The annual proxy for this pharmacy-led, health and well–being company had the following proposals:
- Proforma votes on directors, appointment of auditors, and “say-on-pay” advisory vote
- Shareholder proposals on independent chairman, deferral period on executive compensation, and lowering threshold for special meetings
Magni voted as follows:
- For and against the proforma proposals.
-For directors – The board has a majority of independent directors, while the target skill sets for the board are disclosed along with the fit of the candidates to the target skills. The compensation of directors is disclosed with a meaningful portion in equity where the equity has restrictions to align director incentives with long-term value creation.
-For auditors – There appear to be no controversies with the financial statements of the company.
-Against “say-on-pay” – The company has a shareholder engagement program where the level of activity is disclosed, and the discussions include compensation. The peer group is disclosed. That said, the criteria for the peer group is high level and the company has a market capitalization below the average of the peer group.
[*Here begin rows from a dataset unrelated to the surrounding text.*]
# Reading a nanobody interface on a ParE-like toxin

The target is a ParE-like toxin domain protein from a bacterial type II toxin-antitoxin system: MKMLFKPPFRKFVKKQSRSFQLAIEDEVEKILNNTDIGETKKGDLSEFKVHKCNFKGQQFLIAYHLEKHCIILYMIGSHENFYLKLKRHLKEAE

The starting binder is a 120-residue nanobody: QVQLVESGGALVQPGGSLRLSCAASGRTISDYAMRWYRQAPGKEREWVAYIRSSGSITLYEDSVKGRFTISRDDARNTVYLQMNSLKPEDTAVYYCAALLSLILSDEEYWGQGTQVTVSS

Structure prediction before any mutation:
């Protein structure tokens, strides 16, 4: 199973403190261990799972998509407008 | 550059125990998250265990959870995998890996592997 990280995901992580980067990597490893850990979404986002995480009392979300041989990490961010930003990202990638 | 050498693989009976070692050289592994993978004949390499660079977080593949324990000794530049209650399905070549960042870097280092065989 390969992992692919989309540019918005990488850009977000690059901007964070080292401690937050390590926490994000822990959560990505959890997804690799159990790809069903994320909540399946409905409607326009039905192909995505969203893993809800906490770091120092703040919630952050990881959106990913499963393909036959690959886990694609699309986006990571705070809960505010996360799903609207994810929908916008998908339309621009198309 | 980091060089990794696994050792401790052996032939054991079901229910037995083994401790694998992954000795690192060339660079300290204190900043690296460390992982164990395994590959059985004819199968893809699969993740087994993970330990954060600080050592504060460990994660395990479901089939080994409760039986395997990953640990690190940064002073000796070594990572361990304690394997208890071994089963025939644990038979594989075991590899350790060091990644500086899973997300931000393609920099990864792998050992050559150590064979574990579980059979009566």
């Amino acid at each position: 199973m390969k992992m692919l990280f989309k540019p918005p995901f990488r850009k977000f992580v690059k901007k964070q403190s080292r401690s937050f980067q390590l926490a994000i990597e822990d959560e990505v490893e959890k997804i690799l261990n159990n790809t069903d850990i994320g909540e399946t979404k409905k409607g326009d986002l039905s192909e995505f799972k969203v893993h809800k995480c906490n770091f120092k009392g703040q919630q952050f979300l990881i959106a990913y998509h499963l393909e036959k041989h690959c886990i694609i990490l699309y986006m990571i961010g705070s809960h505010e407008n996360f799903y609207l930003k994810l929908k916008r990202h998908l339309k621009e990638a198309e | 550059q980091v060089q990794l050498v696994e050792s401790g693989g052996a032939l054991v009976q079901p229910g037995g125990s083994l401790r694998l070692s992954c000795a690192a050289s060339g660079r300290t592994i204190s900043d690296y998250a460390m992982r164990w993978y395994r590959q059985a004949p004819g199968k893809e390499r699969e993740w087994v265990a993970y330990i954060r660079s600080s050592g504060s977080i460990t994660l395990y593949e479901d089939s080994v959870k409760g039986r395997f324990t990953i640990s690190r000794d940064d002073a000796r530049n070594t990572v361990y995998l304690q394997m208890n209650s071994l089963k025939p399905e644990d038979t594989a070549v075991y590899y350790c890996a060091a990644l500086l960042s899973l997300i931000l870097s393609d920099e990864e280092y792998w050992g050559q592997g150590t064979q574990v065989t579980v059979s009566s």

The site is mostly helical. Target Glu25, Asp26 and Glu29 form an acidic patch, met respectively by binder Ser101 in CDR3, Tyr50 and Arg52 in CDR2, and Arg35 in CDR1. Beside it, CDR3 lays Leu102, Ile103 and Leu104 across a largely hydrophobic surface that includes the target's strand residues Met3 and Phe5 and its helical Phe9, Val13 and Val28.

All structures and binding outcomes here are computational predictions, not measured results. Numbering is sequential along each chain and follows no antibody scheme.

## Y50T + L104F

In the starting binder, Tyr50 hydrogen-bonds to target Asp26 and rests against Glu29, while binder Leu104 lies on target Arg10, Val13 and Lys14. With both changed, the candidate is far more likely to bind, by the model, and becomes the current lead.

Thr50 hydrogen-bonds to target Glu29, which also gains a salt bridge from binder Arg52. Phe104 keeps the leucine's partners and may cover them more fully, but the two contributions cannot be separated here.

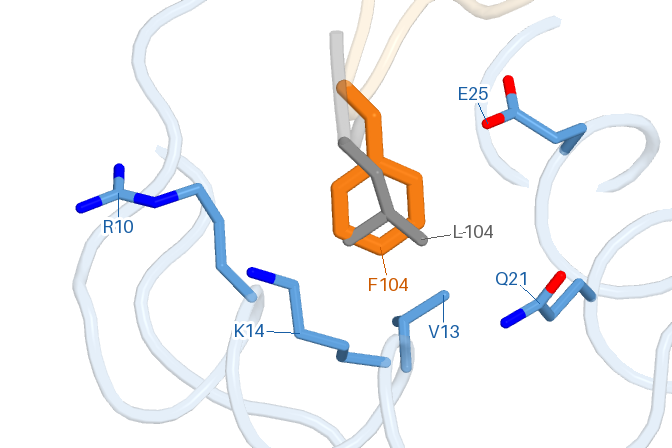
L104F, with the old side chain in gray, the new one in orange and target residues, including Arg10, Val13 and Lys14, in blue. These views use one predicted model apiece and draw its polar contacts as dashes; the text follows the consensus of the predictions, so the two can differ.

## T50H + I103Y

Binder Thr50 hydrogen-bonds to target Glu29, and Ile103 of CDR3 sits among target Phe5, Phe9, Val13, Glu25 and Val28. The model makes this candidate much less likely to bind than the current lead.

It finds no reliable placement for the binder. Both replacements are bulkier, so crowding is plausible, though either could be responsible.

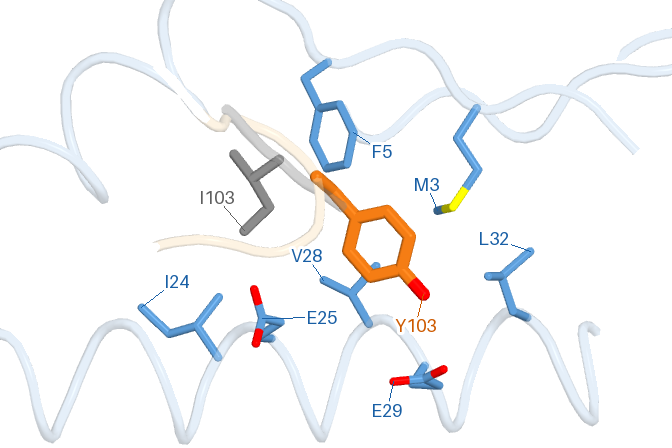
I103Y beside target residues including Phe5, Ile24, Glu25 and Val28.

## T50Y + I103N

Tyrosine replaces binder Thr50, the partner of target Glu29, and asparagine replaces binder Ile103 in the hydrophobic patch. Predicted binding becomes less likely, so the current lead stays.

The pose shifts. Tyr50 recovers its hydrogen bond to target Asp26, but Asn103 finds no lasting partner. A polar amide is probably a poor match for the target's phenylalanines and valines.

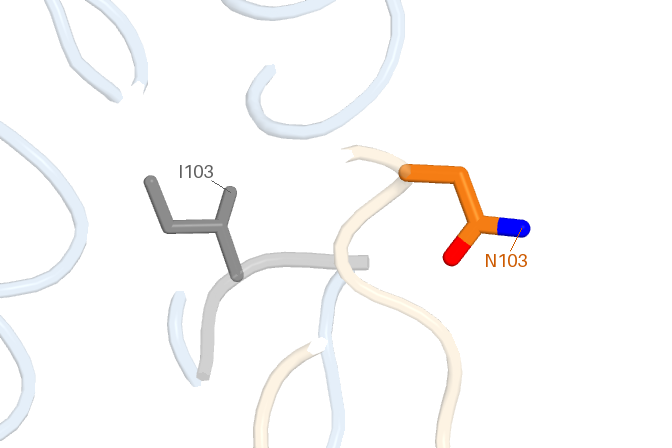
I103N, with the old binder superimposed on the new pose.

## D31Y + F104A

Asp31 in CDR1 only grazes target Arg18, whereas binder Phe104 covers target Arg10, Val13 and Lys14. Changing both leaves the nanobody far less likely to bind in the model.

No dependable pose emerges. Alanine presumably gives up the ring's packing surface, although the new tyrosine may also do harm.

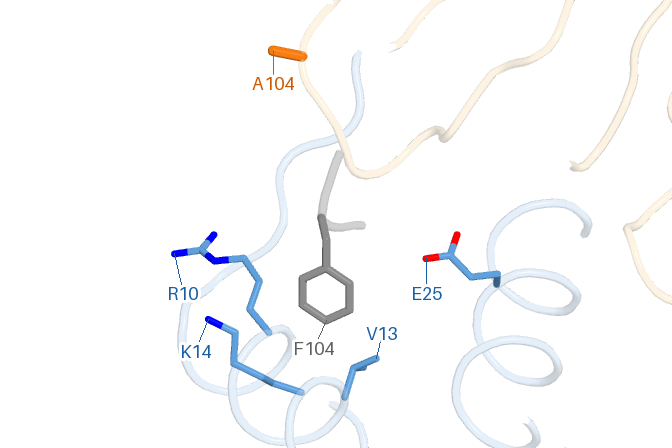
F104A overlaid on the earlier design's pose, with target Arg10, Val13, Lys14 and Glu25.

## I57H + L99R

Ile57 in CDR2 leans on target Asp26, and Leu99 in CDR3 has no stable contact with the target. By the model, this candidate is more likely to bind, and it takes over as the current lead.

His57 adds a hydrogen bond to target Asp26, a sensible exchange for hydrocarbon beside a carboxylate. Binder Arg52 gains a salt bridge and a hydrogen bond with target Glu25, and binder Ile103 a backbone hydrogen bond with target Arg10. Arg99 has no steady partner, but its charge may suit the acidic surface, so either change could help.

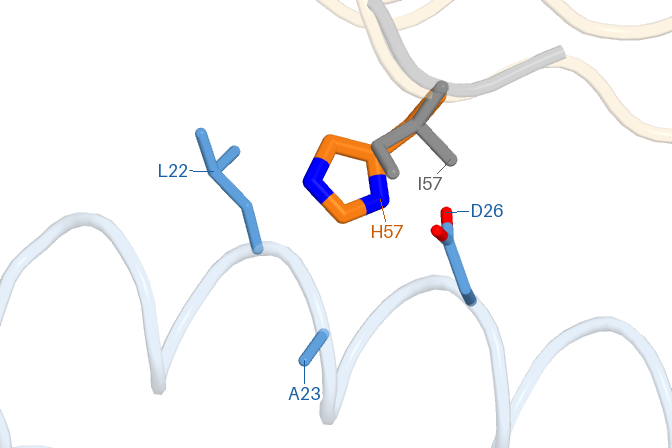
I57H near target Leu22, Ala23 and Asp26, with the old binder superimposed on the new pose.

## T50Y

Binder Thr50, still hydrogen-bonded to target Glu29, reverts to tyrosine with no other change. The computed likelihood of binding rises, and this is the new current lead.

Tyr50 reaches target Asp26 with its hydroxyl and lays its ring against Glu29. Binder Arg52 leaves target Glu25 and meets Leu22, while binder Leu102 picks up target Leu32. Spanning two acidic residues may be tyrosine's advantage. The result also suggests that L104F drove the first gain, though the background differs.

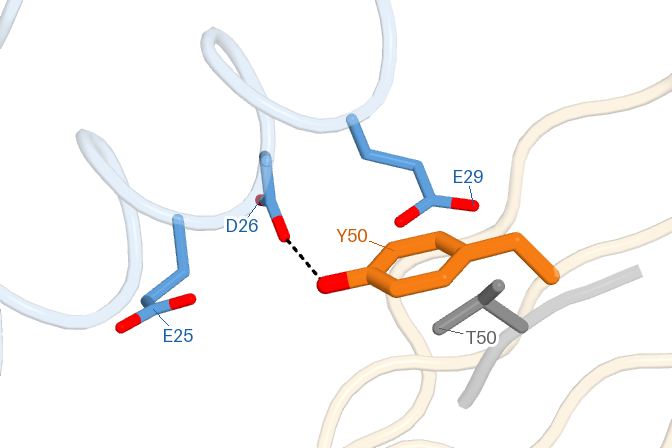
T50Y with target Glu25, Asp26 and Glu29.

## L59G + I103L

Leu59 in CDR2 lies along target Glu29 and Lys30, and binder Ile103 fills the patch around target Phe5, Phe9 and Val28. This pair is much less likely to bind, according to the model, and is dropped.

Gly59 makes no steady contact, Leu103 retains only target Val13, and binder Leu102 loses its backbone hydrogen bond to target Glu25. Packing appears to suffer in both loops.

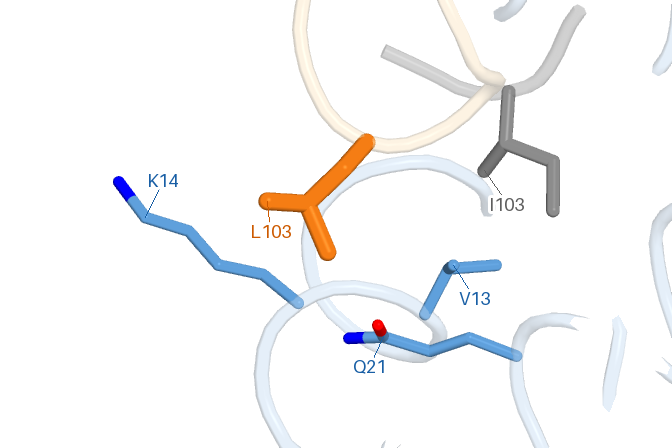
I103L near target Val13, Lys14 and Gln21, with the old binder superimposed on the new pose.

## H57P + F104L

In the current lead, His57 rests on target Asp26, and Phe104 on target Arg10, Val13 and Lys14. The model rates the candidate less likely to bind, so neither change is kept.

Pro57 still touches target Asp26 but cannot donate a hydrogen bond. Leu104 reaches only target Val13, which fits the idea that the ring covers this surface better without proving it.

Such a situation can place an upward bias on compensation levels.
- For and against shareholder proposals.
-For independent chairman – Per the Magni position paper, Magni routinely votes in favor of these proposals.
-Against deferral of executive compensation – The proposal seeks to prevent senior executives from “gaming” metrics to increase compensation. While good in theory, the company is well run and already has “clawback” provisions. Unless there are specific instances where the company practices are shown to be insufficient, this type of matter should be left to the board.
-For lowering the threshold for special meetings – Per the Magni position paper, Magni routinely votes in favor of these proposals.